Kelly Salasin, February 2012

The Fecundity of Facebook is the third in a series of posts:

The Life of a Blog

nest by Irish--Eyes

I woke from a tumultuous night of dreams, drenched in sweat–and drugged–one foot still in the dreamworld, the other limping toward my day.

I dreamed of the arms of my first love, and the reunion was sweet, and complete, and wondrous. We were brought together for our daughter, just discovered, to collaborate on her education.

In real life that child had been aborted, and had she not, she’d be over thirty, well past the age of needing our help with school.

Details like that don’t matter in the dreamworld and so my love and I entered an alcove off the kitchen and began the dance of reunion. Only I had to tell him how to make me come. And that kind of ruined the mood, and the illusion, that in him, I would find “home”–and so as dreams often do, my first love morphed into my lasting love–my husband; and I continued on my way.

I moved through the kitchen, past the stove, and was joined by my best friend from high school. Together we walked through rubble strewn floors, just like the roads from Irene, and as we did, we smiled at friends, seated at tables in the restaurant where I worked in my youth; and then we headed downhill, past empty desks, in the classroom where I first taught.

We ended our journey together in front of a computer, and my blog was on the screen, and my friend helped me tweak its widgets.

In the morning, when I recalled this dream, it didn’t take my resident interpreter long to figure out its meaning. “It’s about the New York Times,” my husband says, referring to yesterday’s article, which launched me and my Vermont blog into a moment of a fame.

It was two and a half years ago that I began blogging, just for fun. At the time, I was searching for myself in the rubble of my years as wife and mother and homemaker. I looked behind them toward the restaurant and the classroom, but I had outgrown each; and so I began to explore new possibilities and in doing so discovered the worldwide web of connections.

Experts and teachers offered free tele-classes, and I gobbled them up each week. Blogging and Facebook and Twitter were touted by each one for networking and platform building; and despite the fact that I had nothing to network or a platform, I dove in.

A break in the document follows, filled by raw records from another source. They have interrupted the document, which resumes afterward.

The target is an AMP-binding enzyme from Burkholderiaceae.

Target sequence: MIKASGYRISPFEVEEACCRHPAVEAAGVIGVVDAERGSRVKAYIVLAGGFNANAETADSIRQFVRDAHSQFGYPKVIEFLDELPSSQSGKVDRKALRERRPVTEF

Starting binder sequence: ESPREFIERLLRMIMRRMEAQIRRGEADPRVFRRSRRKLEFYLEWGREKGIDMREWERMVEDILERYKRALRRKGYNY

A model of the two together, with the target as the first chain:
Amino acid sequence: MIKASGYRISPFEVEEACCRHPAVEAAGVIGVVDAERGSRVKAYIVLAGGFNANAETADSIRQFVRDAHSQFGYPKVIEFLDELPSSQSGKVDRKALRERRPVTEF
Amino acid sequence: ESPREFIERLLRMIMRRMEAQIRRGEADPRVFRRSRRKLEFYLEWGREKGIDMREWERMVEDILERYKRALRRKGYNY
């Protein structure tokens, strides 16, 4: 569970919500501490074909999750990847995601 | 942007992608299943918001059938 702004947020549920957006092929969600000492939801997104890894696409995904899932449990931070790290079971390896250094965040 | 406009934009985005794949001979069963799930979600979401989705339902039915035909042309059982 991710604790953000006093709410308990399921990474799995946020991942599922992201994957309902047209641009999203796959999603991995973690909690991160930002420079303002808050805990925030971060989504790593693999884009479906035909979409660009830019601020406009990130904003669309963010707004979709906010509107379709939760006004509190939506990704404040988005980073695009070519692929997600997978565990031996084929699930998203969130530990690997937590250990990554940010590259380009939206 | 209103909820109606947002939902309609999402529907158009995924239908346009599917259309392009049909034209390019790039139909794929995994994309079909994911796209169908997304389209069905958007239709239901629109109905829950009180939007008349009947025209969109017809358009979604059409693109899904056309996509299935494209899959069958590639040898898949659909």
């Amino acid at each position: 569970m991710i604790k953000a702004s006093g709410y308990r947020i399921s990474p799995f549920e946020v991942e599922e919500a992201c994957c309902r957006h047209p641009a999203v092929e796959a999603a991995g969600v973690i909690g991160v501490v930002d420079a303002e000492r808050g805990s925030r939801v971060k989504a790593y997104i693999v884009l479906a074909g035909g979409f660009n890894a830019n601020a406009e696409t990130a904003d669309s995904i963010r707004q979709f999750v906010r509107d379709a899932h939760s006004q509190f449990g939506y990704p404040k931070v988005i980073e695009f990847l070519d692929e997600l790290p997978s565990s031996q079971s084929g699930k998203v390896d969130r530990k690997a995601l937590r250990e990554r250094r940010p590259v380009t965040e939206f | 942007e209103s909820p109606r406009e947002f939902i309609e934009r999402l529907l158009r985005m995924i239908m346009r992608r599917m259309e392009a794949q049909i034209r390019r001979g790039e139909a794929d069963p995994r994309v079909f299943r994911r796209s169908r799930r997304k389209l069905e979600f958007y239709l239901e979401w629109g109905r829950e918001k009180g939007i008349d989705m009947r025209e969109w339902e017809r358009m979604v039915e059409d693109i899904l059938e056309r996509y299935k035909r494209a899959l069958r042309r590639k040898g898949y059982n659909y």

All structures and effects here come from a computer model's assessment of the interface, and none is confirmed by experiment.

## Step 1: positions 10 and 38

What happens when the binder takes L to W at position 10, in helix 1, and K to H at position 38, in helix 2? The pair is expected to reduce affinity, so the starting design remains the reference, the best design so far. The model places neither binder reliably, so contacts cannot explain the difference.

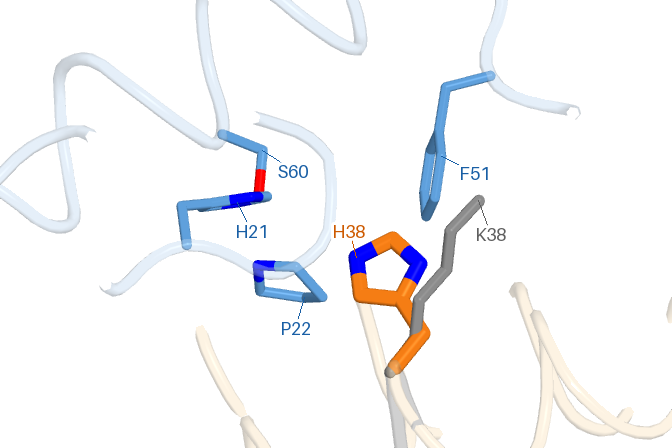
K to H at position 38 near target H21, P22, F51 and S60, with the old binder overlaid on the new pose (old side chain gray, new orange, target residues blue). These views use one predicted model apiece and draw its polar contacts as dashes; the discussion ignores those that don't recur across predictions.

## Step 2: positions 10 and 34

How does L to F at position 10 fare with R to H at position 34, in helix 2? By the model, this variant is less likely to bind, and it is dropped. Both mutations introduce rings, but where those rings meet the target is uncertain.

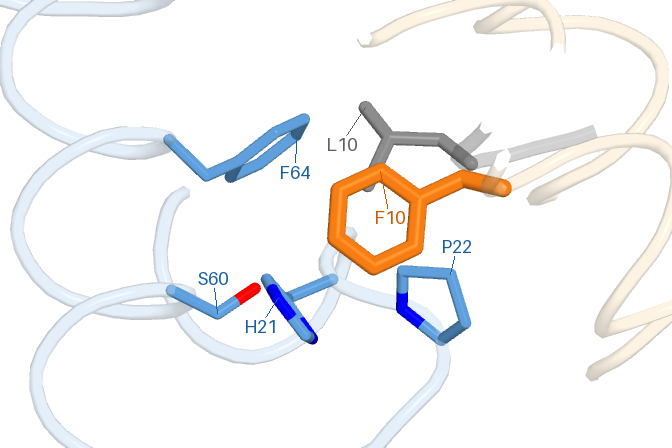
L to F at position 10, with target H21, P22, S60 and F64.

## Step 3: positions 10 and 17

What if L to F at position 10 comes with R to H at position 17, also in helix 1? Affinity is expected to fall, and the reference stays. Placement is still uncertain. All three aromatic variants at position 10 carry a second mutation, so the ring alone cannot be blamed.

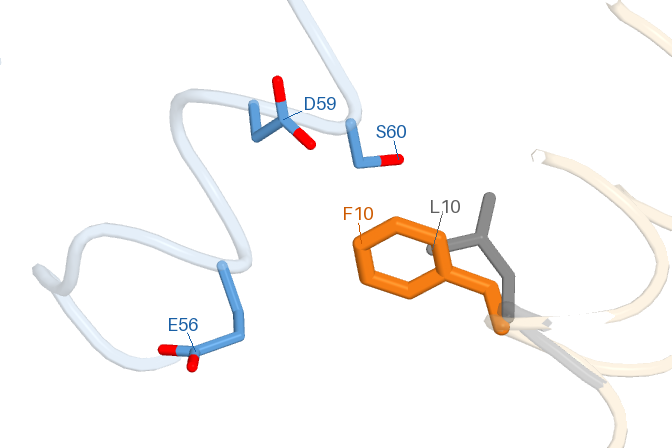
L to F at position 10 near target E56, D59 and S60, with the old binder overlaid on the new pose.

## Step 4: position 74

Tentative at first, I soon found that blogging offered an opportunity to share my writing without worrying about contracts or copyright or fitting into someone’s format or making a buck.

“Focus on a niche,” the experts said, but I couldn’t choose, so in less than 9 months, I gave birth to 6–one blog for each of the things I love: my work, my children, my husband, spirit, healing and Vermont.

I wrote passionately for another year with life providing no shortage of material to fill each new home. And then, having fully satisfied myself with this orgy of expression, I wanted more.

Not more blogging, but more substance. A book. Something solid. And so during the winter months I wrote it, and in the spring, I let in sleep, and in the summer I shared it with friends–just to hear it in their voices, careful not to ask for anything more, not praise or critique–nothing to distract me from the work.

Afterward, I put the book to sleep again, and took a long end of summer vacation, intending on resting my voice and delving into the pleasure of reading others, but instead life delivered one crisis after another, and I found myself blogging in a fury–from my son’s accident, to my best friend’s, to the murder, and then the floods.

And now this, the New York Times. An interview, and a link to my blog. No wonder my dreams were tumultuous.

I both crave a larger platform and fear it–worried that I’ll loose myself in the waves of change.  The humility of my life as a mother in rural Vermont has tethered me for so long that I’m reluctant to transcend it–not wanting to let go of the earth and be trampled in the dust of ego.

That the Times and the sweat-filled dreams preceded the day upon which I was to re-awaken my book should be no surprise.  With the coming of fall, my plan was to dust off this second draft and begin reading again–this time by myself–to find if there was anything worth publishing.

In the midst of all this, company arrives, and friends in need ask for help, and my family comes down with the flu.

Apparently, life and love will be the ballast I need no matter where my work takes me.